Dataset records

▶

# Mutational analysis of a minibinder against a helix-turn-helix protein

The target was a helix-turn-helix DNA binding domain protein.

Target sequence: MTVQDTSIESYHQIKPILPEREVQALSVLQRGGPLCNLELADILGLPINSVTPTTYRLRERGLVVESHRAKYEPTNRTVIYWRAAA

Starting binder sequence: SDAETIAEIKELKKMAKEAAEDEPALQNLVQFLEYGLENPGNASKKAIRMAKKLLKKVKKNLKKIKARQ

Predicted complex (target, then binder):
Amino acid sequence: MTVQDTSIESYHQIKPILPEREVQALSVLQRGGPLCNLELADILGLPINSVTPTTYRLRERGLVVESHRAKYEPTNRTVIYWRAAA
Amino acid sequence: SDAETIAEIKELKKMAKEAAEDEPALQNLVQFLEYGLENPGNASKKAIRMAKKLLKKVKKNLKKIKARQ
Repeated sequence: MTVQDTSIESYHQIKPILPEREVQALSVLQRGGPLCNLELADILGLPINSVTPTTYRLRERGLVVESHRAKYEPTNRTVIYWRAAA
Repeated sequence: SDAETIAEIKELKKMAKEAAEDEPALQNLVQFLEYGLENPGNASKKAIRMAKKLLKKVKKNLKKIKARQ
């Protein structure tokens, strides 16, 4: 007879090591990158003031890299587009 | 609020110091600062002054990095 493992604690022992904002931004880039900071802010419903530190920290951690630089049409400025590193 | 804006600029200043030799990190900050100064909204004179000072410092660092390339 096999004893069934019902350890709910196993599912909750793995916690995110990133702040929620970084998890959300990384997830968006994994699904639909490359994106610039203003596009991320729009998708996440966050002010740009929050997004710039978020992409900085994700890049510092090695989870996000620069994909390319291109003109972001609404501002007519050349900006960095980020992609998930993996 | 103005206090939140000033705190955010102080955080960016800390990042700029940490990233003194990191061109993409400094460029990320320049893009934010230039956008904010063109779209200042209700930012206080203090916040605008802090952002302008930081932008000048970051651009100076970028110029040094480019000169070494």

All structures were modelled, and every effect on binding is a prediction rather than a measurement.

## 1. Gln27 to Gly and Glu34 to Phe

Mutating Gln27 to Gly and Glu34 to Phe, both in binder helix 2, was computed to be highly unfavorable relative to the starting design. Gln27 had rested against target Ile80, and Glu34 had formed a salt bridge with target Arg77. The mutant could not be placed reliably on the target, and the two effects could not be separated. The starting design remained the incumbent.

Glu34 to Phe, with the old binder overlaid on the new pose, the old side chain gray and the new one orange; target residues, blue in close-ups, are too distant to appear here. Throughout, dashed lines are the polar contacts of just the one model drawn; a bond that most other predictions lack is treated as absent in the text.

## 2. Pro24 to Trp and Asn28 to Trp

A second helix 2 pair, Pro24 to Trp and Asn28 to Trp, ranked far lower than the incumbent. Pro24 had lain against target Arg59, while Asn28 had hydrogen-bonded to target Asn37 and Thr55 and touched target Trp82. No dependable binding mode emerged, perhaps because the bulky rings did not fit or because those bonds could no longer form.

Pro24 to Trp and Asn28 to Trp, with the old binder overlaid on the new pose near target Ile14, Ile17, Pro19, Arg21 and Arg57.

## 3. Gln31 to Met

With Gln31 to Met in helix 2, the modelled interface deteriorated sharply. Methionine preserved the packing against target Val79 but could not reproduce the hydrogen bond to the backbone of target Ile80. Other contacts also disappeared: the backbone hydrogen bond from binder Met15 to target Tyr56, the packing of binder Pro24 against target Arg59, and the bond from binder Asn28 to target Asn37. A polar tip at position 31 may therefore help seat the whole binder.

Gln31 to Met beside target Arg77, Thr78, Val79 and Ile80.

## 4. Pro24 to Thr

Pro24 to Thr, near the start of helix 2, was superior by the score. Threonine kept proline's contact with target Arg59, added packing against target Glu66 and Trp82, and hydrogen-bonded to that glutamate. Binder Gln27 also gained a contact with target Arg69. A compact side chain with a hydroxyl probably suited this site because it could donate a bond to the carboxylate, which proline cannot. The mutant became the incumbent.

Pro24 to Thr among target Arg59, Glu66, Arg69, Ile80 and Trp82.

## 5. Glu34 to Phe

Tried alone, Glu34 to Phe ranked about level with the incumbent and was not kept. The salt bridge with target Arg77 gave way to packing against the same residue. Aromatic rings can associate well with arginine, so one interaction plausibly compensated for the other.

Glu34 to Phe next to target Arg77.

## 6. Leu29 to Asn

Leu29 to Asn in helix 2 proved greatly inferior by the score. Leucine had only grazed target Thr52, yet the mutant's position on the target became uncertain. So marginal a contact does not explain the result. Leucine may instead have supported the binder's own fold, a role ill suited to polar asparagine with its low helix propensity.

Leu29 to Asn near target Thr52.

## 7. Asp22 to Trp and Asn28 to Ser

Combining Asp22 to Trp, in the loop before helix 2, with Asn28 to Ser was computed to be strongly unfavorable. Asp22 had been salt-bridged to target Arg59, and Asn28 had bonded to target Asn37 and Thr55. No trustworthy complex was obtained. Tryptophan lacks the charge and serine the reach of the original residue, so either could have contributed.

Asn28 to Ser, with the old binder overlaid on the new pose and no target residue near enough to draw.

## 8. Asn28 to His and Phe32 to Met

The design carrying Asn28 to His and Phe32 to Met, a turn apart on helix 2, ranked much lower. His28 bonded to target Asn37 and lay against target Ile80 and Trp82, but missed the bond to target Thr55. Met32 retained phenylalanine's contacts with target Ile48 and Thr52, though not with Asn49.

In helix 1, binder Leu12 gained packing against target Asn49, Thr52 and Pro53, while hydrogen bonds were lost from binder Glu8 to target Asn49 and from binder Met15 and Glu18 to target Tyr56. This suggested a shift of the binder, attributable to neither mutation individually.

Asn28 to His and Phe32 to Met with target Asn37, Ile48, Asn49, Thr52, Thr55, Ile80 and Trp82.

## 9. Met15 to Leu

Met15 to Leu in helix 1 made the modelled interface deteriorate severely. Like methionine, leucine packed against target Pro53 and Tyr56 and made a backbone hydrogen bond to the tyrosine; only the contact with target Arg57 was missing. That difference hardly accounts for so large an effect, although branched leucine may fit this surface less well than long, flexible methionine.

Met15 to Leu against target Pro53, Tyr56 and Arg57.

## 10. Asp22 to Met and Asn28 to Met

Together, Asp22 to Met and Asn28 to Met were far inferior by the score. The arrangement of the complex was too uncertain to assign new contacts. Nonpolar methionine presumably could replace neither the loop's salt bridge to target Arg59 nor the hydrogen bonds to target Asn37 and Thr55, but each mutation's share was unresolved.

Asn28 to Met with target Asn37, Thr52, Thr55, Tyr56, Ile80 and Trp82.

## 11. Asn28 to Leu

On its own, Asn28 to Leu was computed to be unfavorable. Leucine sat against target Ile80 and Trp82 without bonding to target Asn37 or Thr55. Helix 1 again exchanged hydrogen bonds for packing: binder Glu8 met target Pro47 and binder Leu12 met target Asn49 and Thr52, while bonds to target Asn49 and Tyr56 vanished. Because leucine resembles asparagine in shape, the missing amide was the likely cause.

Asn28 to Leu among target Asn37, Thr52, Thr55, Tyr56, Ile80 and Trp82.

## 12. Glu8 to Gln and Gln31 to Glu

◀

[Exercise objective] Of the entries listed above, reproduce only the lines starting at the line containing "Gln31 to Met beside" and ending at the line containing "## 4. Pro24 to Thr". Include both, exactly as they stand.

[Written reply]
Gln31 to Met beside target Arg77, Thr78, Val79 and Ile80.

## 4. Pro24 to Thr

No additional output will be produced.